IN a bid to encourage more foreign retailers to have stock inventory of products which are made in the Philippines, the House of Representatives has approved on third and final reading the House Bill 59.
The measure seeks to amend specific provisions of RA 8762 or the “Retail Trade Liberalization Act of 2000.”
The bill’s authors led by AAMBIS-OWA party-list Rep. Sharon Garin said the measure aims to ease business restrictions to allow more investments to come in.
The Retail Trade Liberalization Act was passed in 2000 to promote productive investment that will bring down price for Filipino consumers, create more jobs, assist small manufacturers, and stimulate economic growth.

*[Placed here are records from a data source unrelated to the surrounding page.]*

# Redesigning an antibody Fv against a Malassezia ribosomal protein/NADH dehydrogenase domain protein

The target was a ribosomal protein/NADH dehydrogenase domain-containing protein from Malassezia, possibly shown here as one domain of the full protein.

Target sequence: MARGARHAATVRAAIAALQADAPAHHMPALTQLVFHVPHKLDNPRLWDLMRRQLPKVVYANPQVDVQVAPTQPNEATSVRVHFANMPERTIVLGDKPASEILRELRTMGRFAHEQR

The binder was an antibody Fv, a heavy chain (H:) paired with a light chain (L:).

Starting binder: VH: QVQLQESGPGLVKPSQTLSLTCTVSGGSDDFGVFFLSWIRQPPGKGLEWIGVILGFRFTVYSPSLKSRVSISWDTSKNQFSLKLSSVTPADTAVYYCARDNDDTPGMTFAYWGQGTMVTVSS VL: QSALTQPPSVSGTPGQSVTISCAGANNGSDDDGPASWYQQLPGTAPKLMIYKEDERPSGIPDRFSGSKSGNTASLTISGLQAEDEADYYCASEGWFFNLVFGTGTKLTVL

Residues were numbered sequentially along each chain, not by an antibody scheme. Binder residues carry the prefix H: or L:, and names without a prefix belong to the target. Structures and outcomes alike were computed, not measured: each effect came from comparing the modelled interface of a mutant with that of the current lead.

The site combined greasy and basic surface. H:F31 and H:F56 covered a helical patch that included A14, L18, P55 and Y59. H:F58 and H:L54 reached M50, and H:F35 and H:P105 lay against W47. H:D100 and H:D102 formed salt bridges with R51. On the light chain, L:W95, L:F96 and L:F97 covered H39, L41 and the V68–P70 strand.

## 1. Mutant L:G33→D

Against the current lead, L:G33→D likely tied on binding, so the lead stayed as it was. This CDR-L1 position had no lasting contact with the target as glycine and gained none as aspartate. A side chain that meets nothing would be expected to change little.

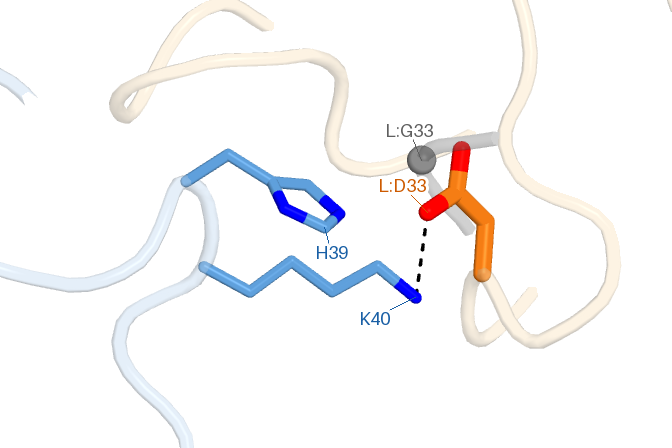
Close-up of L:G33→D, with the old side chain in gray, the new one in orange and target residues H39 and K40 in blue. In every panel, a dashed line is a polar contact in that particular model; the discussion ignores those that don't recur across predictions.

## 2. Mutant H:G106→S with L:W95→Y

Under the law, enterprises with paid-up capital of less than US$2.5 million are reserved exclusively for Filipino citizens and corporations wholly owned by Filipino citizens. As such, only enterprises with a minimum capitalization of $2.5 million or more may be owned fully by foreigners.
However, this requirement, according to the solons, is among the highest in ASEAN, and has been deemed restrictive by foreign investors.
During the pandemic, the Philippine economy, aside from the people’s health, is one of the hardest hit sectors.
Garin said this measure will relax barriers to entry of foreign investment in retail trade to which it proposes to lower the required minimum capital for foreign retail investors to US$500,000.
The bill was already transmitted to the Senate.